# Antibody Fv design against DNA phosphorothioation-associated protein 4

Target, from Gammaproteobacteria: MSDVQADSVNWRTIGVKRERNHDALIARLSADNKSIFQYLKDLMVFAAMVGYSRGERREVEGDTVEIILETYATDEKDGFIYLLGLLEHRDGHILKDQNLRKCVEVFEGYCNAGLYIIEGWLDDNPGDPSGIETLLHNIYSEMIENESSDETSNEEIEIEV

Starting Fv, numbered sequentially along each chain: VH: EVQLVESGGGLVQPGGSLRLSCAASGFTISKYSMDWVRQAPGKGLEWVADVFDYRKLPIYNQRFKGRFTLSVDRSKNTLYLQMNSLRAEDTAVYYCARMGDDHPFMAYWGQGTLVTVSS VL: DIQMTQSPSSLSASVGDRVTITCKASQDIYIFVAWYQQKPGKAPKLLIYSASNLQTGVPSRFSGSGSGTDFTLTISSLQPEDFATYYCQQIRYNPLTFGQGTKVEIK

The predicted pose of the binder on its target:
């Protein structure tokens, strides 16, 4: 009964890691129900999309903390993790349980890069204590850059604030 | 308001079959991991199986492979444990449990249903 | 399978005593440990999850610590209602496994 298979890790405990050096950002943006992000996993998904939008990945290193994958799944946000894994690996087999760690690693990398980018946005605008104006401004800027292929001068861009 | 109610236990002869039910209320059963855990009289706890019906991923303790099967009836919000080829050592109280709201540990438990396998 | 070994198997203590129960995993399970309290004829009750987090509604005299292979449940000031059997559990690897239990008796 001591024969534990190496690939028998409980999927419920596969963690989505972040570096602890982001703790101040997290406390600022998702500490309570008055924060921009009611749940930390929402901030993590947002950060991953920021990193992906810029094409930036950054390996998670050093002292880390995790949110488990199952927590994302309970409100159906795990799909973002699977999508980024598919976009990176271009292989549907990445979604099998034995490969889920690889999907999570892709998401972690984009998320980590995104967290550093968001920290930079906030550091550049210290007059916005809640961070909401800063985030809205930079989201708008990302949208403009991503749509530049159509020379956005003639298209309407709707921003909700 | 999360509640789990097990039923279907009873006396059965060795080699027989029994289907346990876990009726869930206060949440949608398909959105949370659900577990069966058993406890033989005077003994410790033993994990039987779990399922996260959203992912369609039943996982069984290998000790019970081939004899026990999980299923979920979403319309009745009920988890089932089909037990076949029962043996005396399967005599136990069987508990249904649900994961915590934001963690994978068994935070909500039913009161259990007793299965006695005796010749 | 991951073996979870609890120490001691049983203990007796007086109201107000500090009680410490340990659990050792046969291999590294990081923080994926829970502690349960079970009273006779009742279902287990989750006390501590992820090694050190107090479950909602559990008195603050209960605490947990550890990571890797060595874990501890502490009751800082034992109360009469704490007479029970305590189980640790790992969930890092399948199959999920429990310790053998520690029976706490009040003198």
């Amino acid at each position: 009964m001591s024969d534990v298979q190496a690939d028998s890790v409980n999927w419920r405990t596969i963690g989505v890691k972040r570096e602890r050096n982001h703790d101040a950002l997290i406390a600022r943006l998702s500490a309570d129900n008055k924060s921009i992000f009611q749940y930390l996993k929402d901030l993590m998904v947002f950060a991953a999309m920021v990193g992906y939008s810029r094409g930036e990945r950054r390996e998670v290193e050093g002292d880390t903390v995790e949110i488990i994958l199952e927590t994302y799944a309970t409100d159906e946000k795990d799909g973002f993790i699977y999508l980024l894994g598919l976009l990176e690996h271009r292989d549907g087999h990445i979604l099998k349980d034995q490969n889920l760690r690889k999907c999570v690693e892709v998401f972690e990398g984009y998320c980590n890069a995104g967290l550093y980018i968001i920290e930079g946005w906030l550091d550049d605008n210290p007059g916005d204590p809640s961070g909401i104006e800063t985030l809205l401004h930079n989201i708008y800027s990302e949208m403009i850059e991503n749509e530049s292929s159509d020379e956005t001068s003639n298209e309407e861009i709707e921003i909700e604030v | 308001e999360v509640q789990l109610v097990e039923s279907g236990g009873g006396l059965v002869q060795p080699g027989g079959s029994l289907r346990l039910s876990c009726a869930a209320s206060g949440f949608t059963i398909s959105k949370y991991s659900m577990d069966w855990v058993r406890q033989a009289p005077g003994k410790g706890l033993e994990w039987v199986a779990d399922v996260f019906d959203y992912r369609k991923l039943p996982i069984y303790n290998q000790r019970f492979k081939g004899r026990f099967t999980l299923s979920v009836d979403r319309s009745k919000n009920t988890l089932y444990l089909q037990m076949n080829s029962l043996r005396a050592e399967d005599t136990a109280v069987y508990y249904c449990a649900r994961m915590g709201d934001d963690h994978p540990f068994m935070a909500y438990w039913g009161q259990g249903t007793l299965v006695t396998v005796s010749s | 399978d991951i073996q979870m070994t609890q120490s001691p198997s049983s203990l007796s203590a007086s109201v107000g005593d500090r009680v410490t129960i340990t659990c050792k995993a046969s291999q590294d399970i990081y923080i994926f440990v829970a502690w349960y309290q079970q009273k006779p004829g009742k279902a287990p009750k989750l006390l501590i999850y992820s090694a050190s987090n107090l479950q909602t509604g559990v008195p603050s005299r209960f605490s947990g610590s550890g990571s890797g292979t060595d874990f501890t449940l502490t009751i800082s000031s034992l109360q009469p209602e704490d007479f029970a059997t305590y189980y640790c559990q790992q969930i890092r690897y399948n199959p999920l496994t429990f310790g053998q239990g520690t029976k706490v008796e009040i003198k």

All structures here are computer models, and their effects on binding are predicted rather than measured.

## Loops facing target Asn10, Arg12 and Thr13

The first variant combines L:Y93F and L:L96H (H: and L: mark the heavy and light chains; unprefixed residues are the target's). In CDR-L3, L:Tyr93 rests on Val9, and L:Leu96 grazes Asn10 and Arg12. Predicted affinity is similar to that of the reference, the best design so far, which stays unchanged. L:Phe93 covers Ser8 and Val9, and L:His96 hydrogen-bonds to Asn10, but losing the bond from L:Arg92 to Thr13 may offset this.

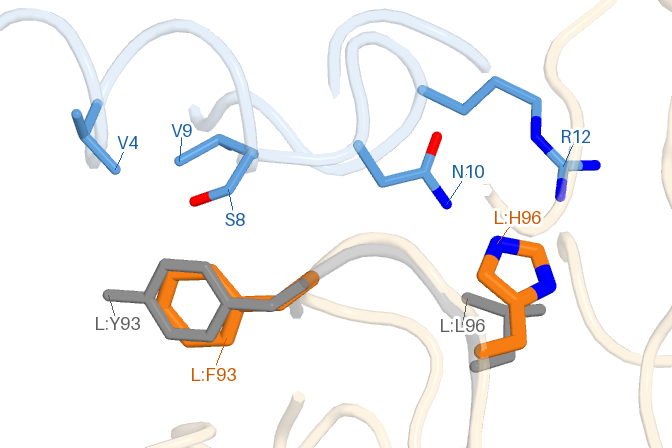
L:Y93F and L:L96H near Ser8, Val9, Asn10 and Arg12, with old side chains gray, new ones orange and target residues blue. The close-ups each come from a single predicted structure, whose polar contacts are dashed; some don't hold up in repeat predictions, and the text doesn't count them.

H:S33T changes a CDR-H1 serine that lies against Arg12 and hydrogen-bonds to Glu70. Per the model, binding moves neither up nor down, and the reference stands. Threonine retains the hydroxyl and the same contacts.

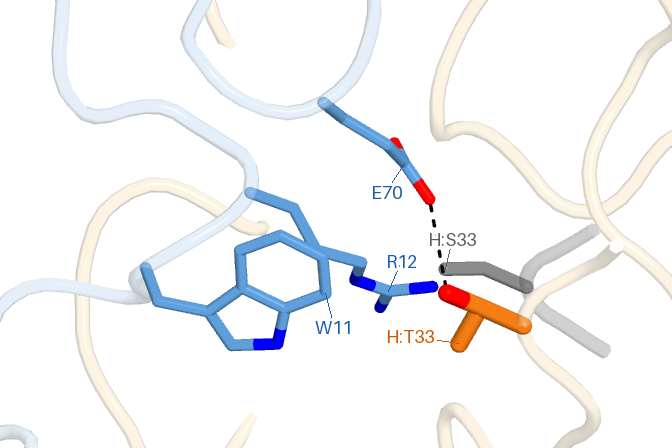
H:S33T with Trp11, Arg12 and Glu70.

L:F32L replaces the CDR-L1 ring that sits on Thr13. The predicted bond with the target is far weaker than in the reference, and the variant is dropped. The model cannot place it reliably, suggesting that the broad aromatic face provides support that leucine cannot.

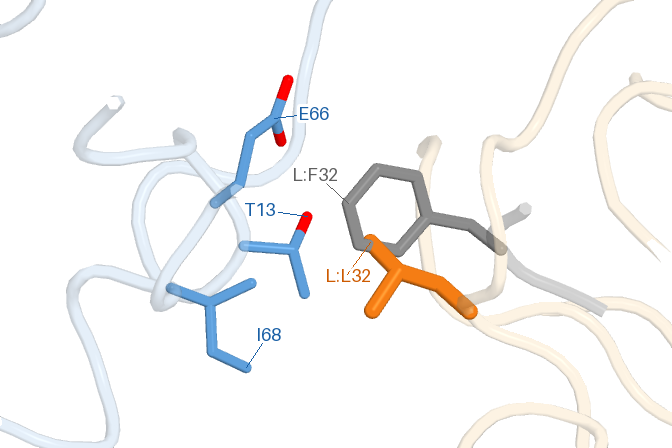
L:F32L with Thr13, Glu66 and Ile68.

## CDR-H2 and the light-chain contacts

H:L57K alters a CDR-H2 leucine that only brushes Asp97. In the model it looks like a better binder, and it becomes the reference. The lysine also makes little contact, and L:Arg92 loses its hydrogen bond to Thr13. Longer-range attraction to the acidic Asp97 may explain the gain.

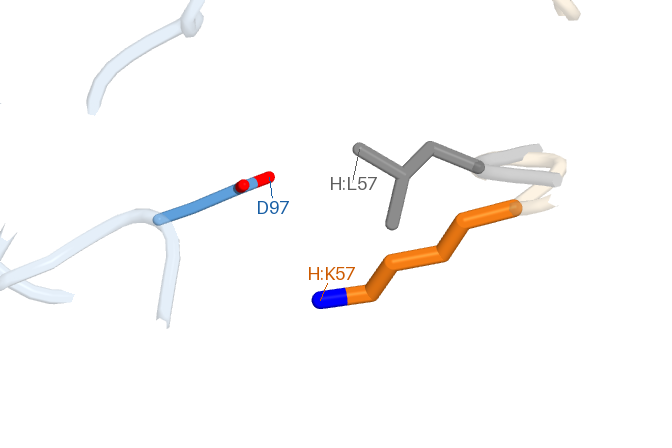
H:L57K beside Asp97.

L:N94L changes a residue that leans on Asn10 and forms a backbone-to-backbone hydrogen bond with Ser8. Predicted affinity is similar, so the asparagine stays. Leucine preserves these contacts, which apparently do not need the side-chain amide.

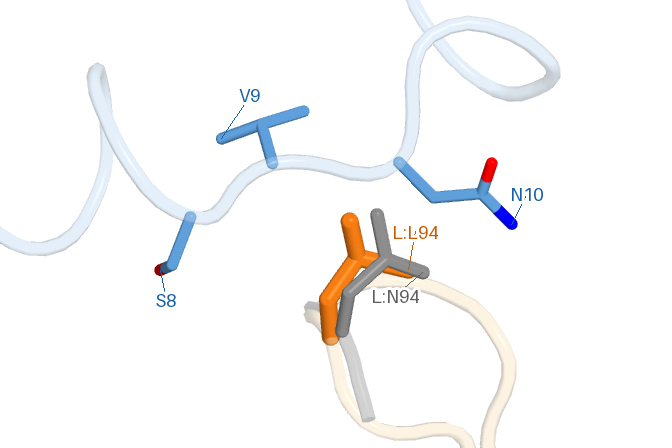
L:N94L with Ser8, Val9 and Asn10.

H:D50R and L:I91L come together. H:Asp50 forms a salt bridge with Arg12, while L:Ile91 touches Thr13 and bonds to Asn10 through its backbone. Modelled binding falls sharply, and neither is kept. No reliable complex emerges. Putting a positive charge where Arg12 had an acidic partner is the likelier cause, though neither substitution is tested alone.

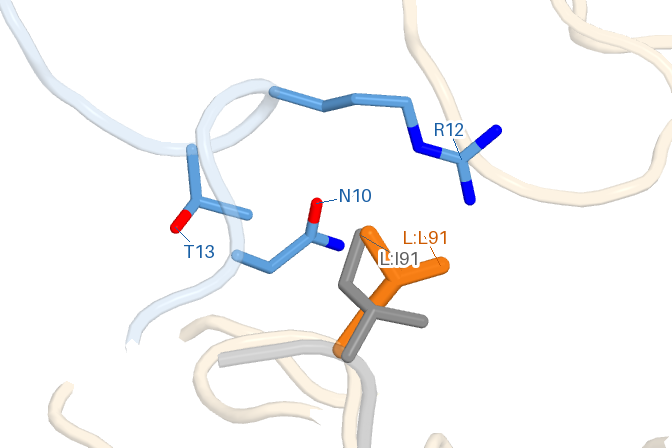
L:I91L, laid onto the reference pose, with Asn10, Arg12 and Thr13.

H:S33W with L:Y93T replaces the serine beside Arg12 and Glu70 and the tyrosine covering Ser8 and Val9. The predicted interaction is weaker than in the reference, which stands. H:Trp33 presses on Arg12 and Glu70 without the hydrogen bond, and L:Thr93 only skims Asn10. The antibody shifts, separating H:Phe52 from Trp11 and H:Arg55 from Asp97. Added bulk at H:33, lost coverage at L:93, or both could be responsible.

## Try it
An exact copy is needed of the lines from the one containing "L:I91L, laid onto" through the end of the records.

## Response
L:I91L, laid onto the reference pose, with Asn10, Arg12 and Thr13.

H:S33W with L:Y93T replaces the serine beside Arg12 and Glu70 and the tyrosine covering Ser8 and Val9. The predicted interaction is weaker than in the reference, which stands. H:Trp33 presses on Arg12 and Glu70 without the hydrogen bond, and L:Thr93 only skims Asn10. The antibody shifts, separating H:Phe52 from Trp11 and H:Arg55 from Asp97. Added bulk at H:33, lost coverage at L:93, or both could be responsible.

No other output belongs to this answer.